### Exercise objective
Begin with the line containing "F38Y among target F3, I5, F62 and I75." and copy each line exactly through the last line of the entries, inclusive.
..........
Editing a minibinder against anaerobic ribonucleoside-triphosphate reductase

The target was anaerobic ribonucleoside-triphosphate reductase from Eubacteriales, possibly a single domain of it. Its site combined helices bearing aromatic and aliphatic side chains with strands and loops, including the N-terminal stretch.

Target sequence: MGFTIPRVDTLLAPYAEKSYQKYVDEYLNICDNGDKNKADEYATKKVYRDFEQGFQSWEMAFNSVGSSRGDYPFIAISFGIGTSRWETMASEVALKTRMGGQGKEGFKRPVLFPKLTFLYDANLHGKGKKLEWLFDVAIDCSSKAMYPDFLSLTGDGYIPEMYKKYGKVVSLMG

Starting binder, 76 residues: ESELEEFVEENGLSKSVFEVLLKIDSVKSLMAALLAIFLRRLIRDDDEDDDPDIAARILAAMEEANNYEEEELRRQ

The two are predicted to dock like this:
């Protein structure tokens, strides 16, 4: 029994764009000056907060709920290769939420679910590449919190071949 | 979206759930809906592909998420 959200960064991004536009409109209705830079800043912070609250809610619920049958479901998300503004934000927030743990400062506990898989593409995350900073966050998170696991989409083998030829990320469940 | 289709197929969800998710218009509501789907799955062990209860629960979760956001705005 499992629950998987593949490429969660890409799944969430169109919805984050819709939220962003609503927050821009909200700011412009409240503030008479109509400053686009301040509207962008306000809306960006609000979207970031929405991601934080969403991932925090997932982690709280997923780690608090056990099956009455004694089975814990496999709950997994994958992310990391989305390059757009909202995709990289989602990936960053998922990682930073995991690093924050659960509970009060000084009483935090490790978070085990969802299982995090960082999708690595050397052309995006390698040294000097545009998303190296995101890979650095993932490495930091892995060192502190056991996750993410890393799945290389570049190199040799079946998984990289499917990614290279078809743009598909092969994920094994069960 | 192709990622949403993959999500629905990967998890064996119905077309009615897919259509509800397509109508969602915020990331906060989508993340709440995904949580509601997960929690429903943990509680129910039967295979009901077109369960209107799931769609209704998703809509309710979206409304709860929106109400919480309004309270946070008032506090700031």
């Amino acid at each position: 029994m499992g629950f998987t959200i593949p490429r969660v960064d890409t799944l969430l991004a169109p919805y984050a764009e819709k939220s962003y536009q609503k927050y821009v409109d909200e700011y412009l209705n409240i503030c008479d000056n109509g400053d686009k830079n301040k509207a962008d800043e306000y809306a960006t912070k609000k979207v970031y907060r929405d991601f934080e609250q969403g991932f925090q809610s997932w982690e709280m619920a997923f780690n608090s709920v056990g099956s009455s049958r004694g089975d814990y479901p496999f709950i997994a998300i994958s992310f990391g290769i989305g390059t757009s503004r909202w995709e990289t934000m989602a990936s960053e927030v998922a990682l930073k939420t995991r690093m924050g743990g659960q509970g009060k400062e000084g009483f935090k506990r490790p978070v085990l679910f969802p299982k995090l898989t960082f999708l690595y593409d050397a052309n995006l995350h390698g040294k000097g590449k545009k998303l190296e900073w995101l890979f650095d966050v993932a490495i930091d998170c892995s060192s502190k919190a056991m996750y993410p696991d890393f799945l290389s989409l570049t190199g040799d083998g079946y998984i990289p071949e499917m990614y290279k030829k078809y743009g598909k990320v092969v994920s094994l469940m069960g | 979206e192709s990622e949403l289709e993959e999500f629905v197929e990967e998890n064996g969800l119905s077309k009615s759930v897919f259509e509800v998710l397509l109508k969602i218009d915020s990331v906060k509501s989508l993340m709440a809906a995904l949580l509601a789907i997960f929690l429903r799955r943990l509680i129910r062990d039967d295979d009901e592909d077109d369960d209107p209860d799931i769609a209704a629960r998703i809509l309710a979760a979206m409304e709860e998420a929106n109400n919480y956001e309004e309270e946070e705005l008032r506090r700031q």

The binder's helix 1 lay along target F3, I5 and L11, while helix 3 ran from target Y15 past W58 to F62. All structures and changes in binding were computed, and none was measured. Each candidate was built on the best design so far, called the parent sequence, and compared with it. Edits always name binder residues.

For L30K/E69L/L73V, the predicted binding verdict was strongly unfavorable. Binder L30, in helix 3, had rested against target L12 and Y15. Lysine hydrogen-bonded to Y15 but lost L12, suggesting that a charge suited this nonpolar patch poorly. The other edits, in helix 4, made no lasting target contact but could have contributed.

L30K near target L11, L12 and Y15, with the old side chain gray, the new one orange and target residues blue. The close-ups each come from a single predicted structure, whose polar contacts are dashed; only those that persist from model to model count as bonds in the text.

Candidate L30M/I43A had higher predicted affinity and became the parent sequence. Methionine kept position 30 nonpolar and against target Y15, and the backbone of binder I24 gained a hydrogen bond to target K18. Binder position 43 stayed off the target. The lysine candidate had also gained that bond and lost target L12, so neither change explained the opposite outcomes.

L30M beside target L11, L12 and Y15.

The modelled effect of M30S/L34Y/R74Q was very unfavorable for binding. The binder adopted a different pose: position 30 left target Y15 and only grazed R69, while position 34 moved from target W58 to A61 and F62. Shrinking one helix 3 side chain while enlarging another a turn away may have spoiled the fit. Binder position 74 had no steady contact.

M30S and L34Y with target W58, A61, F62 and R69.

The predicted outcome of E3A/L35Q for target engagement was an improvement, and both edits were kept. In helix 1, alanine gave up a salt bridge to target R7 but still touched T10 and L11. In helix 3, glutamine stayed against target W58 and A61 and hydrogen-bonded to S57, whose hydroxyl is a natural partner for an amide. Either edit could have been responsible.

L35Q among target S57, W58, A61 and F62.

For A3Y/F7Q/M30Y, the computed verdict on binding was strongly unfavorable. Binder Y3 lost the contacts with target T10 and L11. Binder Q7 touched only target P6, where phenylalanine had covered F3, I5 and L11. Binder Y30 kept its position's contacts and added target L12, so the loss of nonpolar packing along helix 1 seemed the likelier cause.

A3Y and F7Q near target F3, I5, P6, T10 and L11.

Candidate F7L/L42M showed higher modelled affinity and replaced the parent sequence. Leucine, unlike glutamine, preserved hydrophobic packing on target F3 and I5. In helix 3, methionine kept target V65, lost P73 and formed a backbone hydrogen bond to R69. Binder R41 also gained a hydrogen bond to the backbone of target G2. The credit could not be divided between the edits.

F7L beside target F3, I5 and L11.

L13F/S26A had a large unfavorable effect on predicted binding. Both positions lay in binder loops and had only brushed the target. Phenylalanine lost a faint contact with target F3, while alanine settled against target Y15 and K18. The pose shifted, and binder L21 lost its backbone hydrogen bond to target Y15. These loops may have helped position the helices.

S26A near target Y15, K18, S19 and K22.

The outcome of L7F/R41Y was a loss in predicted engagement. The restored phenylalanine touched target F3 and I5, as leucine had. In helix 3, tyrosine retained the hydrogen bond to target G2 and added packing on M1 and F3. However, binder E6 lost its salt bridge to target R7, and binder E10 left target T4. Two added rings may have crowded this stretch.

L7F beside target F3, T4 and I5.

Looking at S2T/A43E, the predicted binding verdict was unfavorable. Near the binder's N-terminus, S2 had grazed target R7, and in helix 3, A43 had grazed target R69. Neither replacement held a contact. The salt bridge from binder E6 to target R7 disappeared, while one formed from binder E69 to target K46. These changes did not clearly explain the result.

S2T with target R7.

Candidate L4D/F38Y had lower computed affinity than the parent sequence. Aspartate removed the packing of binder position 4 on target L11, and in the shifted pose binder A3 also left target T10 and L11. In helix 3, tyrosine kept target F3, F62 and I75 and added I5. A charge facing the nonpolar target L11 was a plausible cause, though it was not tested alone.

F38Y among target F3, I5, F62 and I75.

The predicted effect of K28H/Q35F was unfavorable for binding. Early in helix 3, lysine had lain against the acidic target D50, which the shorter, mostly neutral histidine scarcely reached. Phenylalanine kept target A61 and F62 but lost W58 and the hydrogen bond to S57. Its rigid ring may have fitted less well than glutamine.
..........
### Worked solution
F38Y among target F3, I5, F62 and I75.

The predicted effect of K28H/Q35F was unfavorable for binding. Early in helix 3, lysine had lain against the acidic target D50, which the shorter, mostly neutral histidine scarcely reached. Phenylalanine kept target A61 and F62 but lost W58 and the hydrogen bond to S57. Its rigid ring may have fitted less well than glutamine.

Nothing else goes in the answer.